Miscommunications and misunderstandings are frequent influencers of decisions made without your consent as a leader. The team you manage may make decisions among themselves which you typically expect to sign off on. Their acts of incorrectly doing so however, will often be supported by your own unproductive communication habits.
Limiting decisions made without your consent, as a leader, is necessary to limit risk. This article proposes ways of doing that which are rooted in establishing effective communication norms.
Own and Guard Portions of Information Needed for Proper Authorization
If your subordinates have all the necessary information to make an informed decision on an important issue, then you’ve already taken a back seat. In knowing enough to make an educated decision, your subordinates will be likelier to forgo attaining your authorization. The path of least resistance will be most traveled in the face of decisions whose perceived importance is misconceived by the parties involved.

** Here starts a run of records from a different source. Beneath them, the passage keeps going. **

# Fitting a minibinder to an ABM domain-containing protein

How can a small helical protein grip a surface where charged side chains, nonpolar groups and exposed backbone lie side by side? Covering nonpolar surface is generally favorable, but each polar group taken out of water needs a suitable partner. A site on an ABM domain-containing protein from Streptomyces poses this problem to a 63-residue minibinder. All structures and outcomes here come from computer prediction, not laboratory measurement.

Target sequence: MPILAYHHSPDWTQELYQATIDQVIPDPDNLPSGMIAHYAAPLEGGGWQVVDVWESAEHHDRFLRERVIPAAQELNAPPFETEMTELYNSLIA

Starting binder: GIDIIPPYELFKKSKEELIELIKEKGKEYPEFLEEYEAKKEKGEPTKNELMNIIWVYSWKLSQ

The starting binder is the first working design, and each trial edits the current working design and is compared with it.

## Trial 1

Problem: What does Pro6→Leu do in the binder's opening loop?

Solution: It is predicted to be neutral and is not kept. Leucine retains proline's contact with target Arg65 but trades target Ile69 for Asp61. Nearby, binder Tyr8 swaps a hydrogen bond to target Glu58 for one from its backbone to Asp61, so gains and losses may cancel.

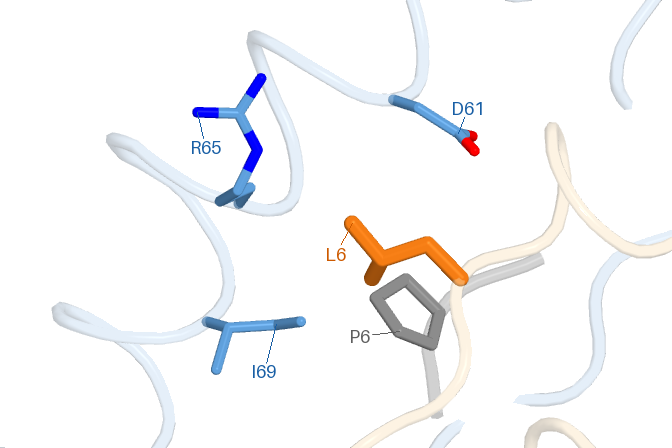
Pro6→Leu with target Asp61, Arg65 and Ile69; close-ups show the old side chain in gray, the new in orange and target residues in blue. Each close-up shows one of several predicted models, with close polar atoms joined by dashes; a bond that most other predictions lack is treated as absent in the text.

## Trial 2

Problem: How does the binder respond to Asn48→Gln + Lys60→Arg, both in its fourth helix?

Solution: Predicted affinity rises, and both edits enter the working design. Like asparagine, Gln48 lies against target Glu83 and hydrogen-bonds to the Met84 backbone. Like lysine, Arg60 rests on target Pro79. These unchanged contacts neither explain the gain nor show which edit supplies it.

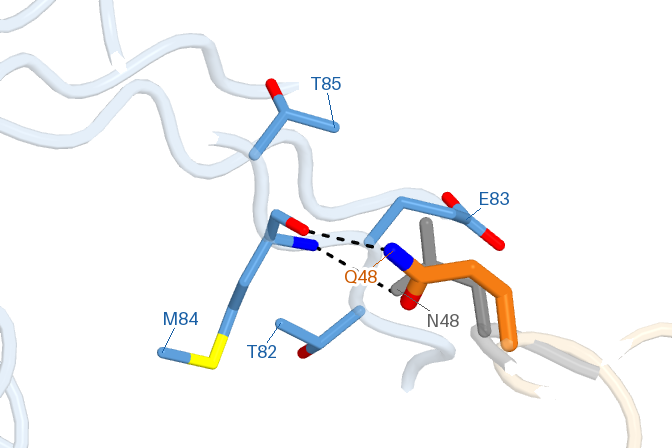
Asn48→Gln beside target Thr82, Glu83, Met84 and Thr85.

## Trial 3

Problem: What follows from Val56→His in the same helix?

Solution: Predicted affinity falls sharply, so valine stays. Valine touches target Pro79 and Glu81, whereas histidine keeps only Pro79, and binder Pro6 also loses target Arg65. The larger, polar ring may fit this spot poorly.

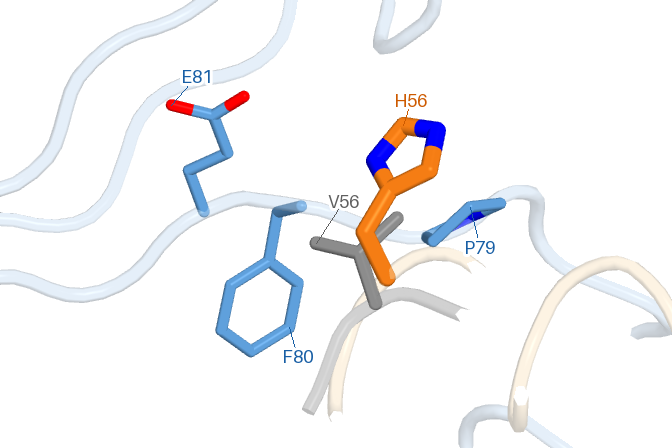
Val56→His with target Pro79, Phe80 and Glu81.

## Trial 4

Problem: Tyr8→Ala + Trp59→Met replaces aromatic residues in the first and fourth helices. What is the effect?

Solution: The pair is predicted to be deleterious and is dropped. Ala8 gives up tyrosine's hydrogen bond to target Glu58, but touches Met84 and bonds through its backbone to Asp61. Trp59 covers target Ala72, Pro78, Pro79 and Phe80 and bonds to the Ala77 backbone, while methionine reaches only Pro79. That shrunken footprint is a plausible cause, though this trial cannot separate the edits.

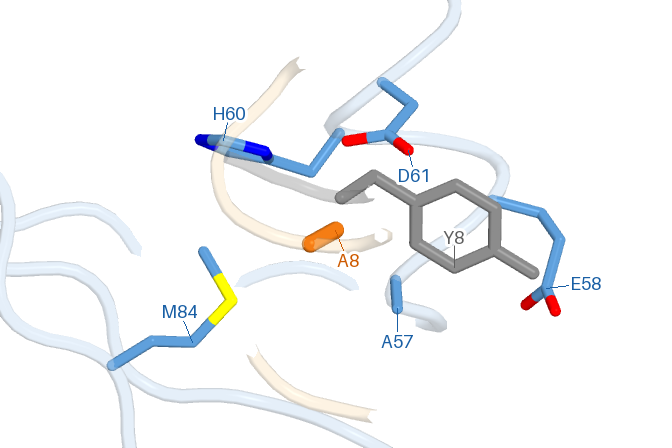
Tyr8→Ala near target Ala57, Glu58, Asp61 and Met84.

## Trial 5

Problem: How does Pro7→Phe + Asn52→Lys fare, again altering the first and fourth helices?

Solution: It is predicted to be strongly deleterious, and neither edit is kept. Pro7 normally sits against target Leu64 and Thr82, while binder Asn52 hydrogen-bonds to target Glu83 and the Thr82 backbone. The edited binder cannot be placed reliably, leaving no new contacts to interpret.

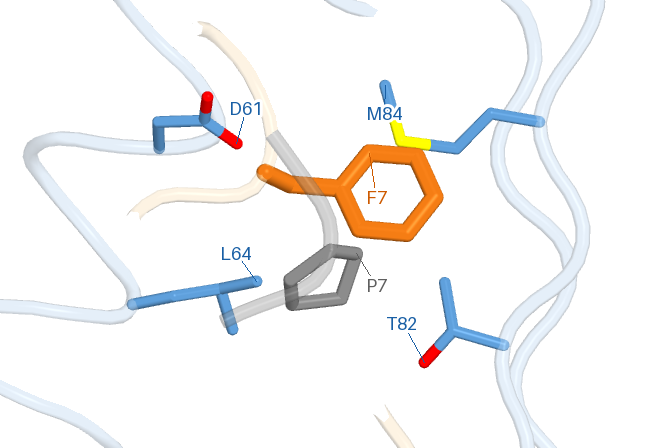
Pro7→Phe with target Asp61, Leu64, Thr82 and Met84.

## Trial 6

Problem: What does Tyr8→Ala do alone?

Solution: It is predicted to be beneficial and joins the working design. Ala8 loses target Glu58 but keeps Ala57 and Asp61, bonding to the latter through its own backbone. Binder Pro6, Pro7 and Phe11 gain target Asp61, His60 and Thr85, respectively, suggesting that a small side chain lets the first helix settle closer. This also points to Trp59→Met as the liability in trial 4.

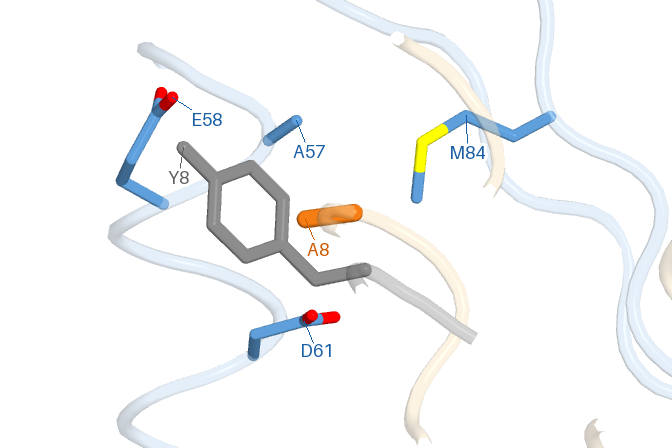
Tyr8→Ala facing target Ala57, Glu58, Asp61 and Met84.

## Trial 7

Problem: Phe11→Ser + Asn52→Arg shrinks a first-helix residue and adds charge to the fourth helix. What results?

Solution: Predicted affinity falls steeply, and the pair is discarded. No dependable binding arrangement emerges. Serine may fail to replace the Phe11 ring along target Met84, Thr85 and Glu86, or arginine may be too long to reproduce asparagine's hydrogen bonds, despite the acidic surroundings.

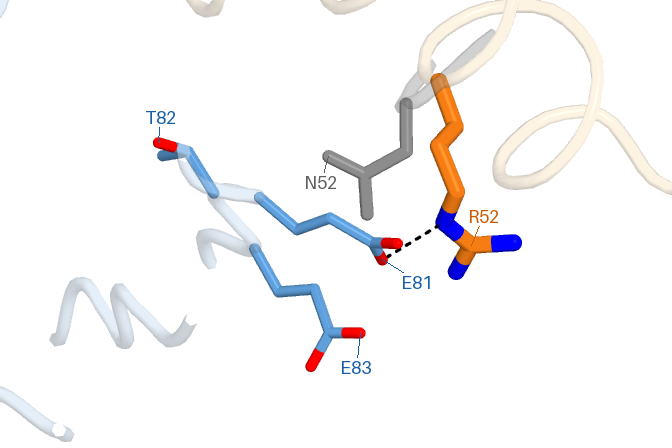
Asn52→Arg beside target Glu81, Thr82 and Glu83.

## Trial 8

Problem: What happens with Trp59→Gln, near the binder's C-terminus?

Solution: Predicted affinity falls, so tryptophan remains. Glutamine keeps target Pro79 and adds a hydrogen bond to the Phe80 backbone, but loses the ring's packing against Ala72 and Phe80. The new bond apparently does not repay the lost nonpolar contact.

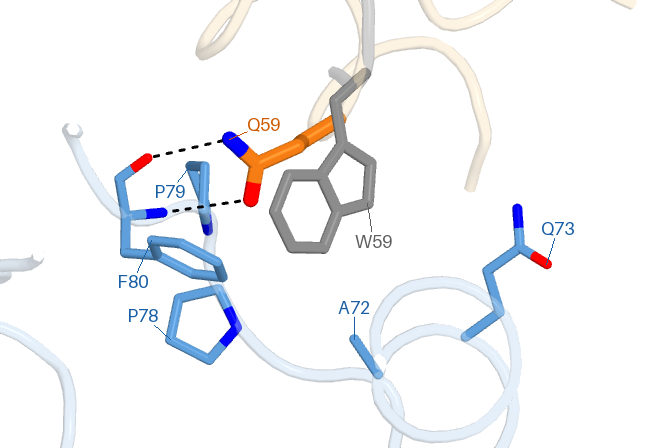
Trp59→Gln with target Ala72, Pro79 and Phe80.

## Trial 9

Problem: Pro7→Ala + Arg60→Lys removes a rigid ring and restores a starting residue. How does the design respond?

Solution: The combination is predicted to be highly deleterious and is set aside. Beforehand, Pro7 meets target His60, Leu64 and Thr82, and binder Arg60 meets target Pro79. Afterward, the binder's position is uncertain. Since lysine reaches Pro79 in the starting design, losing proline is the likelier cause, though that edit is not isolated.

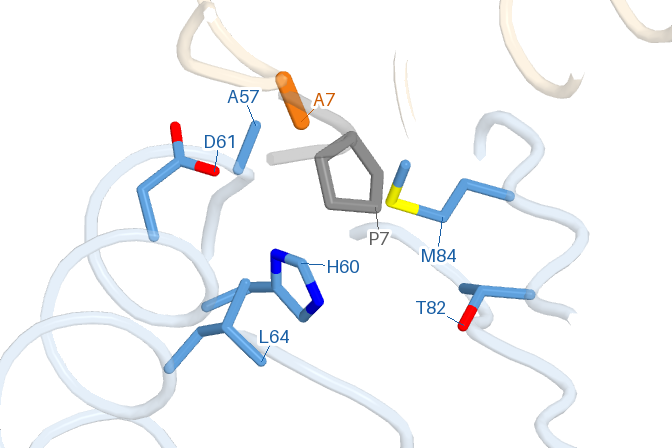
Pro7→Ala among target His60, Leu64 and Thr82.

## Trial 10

Your team will feel at peace making a decision when they have all the necessary information needed to make it. They’ll be likelier to ignore the feeling of something being missing in the equation (your sign-off). Having the necessary knowledge to make a decision combined with a sloppy analysis of that decision’s downstream effects will understandably arm your subordinates with a dangerous confidence in their acts.
Strive to always have something tangible, valuable, and exclusive in addition to expecting to be the last one to sign off on decisions. Do not rely on your subordinates’ mere analysis of how important the decisions they’re faced with are in motivating them to come to you.
Ensure you position yourself as having the necessary stakeholder contacts, past email chains, unique communication channels, necessary documentation, etc. As your subordinates come to you for the necessary information, you will have opportunities to insert yourself into the decision making process and keep on top of the ongoing events.
Maintain Structured Habits Sign-Off Requests Even in Casual Times
Maintain stringent oversight over how established decision making processes morph when you develop personal relationships with your subordinates. Though familiarity and comfort are generally positive contributors to a team’s capacity to interoperate, an easing of previously stringent decision making processes is a risk to avoid.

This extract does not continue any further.